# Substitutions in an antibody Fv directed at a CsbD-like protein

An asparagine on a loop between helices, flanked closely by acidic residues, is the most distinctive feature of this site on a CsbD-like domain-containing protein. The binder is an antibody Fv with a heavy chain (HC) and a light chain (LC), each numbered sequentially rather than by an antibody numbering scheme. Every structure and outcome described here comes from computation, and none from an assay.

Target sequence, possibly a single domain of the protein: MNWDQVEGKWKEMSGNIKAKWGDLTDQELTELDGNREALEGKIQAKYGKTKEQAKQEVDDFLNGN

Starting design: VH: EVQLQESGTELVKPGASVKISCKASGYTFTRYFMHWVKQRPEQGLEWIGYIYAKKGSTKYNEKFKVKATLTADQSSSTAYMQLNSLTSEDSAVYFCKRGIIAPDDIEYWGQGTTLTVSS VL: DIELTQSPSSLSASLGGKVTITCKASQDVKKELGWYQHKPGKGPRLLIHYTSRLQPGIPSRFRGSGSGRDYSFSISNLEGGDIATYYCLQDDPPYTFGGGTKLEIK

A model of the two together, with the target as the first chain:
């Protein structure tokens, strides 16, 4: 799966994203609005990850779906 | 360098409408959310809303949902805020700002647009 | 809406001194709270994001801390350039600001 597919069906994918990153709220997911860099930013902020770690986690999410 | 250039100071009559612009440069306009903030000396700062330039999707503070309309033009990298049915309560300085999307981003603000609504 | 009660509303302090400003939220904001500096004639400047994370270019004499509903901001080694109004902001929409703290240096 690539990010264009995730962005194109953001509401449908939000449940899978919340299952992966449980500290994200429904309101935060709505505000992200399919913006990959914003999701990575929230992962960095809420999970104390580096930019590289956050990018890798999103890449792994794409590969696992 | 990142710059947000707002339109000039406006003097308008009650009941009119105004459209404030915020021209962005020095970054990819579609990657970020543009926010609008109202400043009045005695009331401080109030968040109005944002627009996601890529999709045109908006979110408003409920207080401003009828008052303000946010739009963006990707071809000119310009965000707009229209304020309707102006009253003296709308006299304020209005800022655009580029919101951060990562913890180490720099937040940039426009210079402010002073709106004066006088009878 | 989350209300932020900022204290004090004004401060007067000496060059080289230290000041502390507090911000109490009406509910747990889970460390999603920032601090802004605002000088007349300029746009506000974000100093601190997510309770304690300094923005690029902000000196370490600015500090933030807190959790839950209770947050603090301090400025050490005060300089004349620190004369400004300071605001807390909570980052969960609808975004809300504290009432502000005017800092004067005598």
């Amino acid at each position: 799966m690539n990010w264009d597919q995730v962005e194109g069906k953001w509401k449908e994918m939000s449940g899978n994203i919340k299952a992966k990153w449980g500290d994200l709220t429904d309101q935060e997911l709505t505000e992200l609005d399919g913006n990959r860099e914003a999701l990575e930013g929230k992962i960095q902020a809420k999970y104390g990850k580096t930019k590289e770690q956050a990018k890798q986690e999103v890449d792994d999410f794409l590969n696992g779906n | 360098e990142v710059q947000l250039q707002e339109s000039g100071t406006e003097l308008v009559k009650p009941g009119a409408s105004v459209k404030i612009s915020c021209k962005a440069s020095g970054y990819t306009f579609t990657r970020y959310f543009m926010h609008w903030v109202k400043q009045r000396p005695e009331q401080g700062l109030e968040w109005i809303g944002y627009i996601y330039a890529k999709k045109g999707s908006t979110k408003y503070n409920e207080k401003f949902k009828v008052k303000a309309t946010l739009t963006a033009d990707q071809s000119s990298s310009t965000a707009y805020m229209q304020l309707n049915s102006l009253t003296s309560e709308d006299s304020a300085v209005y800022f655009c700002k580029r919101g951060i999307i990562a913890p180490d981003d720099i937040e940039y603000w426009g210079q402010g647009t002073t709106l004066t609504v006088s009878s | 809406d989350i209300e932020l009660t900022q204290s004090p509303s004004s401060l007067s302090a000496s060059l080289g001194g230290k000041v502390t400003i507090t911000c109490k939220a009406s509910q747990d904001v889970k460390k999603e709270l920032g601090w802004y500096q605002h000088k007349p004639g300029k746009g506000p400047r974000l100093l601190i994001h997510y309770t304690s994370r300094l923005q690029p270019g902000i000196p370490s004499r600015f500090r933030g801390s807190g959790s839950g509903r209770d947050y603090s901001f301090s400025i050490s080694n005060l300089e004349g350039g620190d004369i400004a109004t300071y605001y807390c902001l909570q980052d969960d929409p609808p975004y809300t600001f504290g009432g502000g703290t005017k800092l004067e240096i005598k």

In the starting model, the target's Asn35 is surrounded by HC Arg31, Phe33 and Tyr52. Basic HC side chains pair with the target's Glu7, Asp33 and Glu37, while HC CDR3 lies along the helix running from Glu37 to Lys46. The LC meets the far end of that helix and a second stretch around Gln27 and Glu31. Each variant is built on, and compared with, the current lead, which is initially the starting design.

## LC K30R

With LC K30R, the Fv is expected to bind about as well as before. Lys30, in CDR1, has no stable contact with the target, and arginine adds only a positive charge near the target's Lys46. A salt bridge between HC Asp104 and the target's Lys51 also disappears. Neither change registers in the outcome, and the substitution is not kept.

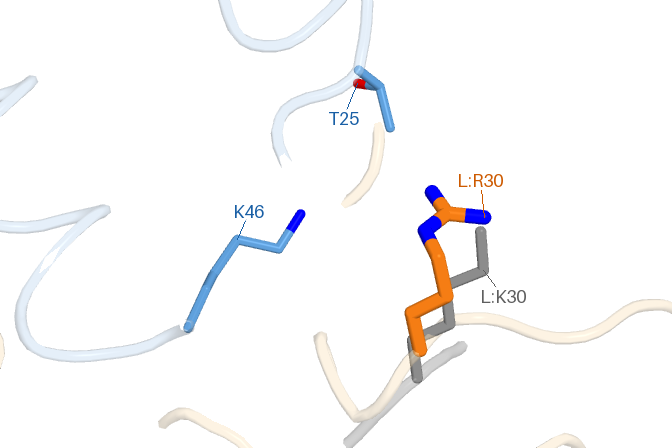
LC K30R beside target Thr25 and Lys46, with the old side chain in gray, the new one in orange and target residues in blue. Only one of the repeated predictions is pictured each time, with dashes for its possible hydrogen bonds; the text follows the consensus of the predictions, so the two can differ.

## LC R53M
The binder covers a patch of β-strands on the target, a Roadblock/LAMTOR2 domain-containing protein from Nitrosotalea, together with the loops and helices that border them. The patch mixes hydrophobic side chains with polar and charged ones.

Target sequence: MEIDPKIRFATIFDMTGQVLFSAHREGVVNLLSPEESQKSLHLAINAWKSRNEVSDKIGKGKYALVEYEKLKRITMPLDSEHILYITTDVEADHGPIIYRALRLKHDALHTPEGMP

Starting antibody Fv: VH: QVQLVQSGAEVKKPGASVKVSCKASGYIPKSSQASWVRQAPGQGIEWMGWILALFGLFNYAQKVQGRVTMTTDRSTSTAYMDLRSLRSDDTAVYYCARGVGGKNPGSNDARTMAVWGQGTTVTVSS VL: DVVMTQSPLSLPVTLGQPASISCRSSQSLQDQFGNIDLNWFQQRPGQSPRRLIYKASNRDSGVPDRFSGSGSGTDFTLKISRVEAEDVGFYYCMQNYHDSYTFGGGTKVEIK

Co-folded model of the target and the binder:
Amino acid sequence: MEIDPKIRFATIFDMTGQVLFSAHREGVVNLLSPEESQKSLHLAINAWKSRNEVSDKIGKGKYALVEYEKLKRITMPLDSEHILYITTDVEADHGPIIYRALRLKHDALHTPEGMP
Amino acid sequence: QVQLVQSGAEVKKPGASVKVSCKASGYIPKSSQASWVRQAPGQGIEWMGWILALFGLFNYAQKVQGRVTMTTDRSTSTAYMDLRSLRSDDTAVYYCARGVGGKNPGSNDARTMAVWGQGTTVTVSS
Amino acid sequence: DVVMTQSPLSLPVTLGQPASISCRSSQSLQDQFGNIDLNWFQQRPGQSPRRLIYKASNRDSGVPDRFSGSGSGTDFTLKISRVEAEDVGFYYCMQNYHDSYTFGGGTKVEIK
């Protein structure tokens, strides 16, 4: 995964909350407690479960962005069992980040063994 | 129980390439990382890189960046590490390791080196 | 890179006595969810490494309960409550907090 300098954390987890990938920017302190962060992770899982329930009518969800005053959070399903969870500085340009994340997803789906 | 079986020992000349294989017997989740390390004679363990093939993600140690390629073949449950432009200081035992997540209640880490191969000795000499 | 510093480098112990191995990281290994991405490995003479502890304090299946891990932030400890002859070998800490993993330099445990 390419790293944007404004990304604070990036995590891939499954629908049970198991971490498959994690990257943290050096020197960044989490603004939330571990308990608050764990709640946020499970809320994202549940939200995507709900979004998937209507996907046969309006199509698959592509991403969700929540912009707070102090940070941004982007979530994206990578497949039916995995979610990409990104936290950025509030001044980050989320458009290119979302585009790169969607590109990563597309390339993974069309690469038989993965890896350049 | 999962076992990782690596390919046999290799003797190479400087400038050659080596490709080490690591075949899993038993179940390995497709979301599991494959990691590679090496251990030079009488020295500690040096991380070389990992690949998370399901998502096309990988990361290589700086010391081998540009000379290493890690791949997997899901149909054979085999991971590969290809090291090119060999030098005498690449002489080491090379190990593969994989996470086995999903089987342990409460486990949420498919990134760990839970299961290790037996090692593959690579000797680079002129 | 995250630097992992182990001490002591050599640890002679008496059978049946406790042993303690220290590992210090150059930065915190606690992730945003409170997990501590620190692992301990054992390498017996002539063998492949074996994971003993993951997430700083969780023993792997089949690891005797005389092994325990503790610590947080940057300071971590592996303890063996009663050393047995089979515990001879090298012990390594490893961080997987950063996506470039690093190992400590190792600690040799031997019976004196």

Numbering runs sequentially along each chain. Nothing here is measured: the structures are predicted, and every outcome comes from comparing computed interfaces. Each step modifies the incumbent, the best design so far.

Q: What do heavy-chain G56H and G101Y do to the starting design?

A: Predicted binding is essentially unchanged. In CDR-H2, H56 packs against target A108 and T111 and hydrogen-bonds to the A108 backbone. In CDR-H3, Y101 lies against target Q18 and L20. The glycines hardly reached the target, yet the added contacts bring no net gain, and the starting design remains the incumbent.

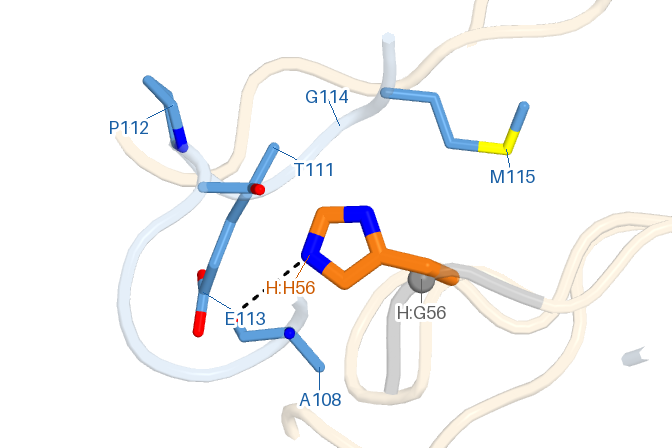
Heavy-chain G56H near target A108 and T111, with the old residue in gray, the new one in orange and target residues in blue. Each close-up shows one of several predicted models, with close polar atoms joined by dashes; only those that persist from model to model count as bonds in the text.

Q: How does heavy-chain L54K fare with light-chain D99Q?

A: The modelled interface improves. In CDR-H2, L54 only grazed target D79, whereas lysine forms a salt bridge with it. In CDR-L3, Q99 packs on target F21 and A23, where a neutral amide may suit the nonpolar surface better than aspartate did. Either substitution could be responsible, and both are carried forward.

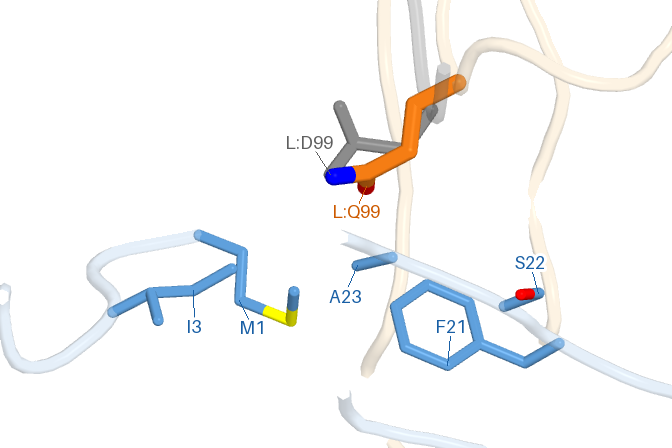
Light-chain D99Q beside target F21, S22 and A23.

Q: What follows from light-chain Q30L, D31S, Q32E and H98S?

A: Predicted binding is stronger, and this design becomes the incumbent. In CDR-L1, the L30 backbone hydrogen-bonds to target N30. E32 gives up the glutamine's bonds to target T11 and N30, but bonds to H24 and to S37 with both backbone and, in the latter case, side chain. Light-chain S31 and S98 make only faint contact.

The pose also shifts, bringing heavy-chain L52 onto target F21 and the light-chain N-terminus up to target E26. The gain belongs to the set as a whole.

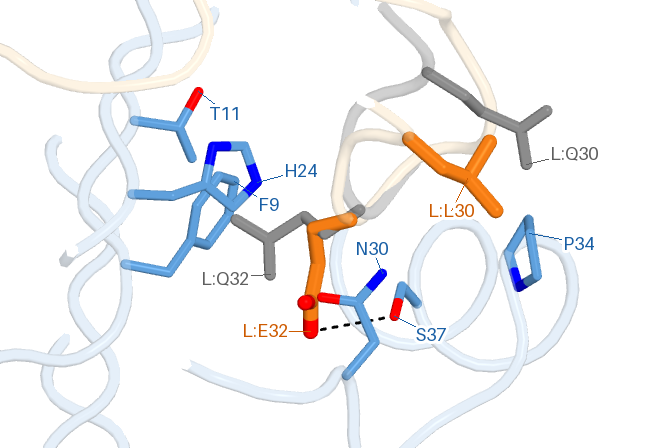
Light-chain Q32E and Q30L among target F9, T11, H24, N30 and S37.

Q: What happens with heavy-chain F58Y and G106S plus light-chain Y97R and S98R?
- - - - - - -
WHAT TO WORK ON> Search the data above for "beside" and copy every line where it turns up.

WRITTEN ANSWER>
LC K30R beside target Thr25 and Lys46, with the old side chain in gray, the new one in orange and target residues in blue. Only one of the repeated predictions is pictured each time, with dashes for its possible hydrogen bonds; the text follows the consensus of the predictions, so the two can differ.
Light-chain D99Q beside target F21, S22 and A23.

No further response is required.